In Double Wave the artist depicts a view of a rocky shoreline that he deconstructs into interlocking components of sea, sky and earth. The effect is such that Avery reinvents a traditional seascape into a complex arrangement of color and pattern, and blurs the boundary between representation and abstraction. While Avery had long been concerned with reducing landscape and figural elements into simplified forms, in the 1950s he pushed this tendency even further, omitting all components and details he found unnecessary. He explained this mounting impulse by saying, “I always take something out of my pictures. I strip the design to essentials; the facts do not interest me as much as the essence of nature” (Chris Ritter, “A Milton Avery Profile,” Art Digest, vol. 27, December 1, 1952, p. 28). Ultimately what Avery achieves is a canvas characterized by an unexpected luminosity that recalls the radiant night seascapes of the 19th century American tonalist Albert Pinkham Ryder (fig. 1).
As he continued to distill the abstract qualities of representational forms more dramatically, Avery also revised his consideration and application of color. Inspired by his extensive work with monotype and the sponging of wet, heavily diluted paint onto plate glass that the process required, he began to layer pigment in washes on his canvases, creating large and chromatically nuanced areas of color. In Double Wave, Avery renders the rocks and sky by applying a subtle underpainting of brown and red pigment over which he layers washes of deep blue and black. These planes of color vary subtly in tone to suggest a degree of depth within the largely compressed picture plane, yet Avery’s technique creates a new, more diffuse quality that unites them compositionally and contributes to the overall harmony of the work. This treatment contrasts dynamically with the painterly manner with which he represents the waves, rendered expressively with horizontal strokes of white pigment then overlaid with dots and dashes of yellow, blue and pink, a practice also seen in his work of the late 1940s.
Double Wave foreshadows the ambient fields of color Avery would continue to intensify through the remainder of his career.
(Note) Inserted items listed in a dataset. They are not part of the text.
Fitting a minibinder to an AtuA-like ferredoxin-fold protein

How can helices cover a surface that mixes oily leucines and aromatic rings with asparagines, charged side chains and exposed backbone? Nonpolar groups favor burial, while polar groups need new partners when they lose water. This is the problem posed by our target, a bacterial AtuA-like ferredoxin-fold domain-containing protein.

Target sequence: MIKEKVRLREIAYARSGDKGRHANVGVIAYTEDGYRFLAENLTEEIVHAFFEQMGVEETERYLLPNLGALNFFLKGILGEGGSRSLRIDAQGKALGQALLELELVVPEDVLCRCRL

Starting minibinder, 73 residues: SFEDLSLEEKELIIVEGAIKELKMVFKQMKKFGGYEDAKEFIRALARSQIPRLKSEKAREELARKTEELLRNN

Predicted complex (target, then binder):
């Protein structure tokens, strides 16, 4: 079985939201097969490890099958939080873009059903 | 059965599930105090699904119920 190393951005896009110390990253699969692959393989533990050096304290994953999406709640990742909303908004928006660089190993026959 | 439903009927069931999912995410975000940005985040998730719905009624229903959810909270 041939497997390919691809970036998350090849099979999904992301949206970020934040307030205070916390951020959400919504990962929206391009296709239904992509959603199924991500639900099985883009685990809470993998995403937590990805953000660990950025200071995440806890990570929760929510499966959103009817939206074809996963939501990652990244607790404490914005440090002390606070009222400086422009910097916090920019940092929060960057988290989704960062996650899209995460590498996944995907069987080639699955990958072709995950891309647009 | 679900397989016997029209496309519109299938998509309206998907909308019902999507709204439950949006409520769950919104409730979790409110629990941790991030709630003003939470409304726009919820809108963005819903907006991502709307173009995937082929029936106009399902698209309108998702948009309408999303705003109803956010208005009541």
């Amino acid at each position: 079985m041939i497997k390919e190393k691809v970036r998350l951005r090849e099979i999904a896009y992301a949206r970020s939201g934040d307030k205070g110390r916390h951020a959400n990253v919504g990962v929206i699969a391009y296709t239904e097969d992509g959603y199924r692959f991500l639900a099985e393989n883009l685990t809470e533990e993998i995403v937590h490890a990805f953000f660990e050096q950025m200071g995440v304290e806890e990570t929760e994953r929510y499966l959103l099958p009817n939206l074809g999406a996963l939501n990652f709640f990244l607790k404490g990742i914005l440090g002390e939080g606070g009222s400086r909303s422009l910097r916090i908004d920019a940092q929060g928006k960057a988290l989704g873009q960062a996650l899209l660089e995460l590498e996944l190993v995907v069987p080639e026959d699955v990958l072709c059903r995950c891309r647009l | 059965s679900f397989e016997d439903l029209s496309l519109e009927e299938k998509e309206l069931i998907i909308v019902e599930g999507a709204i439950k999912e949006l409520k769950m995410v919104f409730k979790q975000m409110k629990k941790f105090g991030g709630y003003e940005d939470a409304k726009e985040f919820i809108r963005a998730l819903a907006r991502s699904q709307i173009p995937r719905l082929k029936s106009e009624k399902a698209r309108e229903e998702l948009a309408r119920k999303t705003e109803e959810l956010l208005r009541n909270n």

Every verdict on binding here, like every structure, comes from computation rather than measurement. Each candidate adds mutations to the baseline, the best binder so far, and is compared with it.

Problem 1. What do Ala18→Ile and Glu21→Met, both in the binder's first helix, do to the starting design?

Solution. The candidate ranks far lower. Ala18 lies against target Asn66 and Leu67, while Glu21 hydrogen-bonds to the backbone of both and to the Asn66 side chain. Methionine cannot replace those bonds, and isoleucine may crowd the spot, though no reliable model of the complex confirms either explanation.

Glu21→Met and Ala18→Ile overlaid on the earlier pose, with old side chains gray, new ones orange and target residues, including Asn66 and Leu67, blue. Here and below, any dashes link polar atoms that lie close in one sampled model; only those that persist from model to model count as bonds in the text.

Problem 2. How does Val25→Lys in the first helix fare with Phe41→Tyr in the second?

While Avery was never interested in taking his paintings entirely beyond representation, his work had a distinct impact on Mark Rothko, who pushed Avery’s ideas about the expressive power of color fully into abstraction (fig. 2). "[Avery] was, without question, our greatest colorist," explains Hilton Kramer of the artist's importance. "Nothing that has occurred in the entire development of Color Field abstraction can be said to rival or surpass the invention and virtuosity he lavished upon the pictorial uses of color" ("Art View; Avery-'Our Greatest Colorist,'" New York Times, April 12, 1981).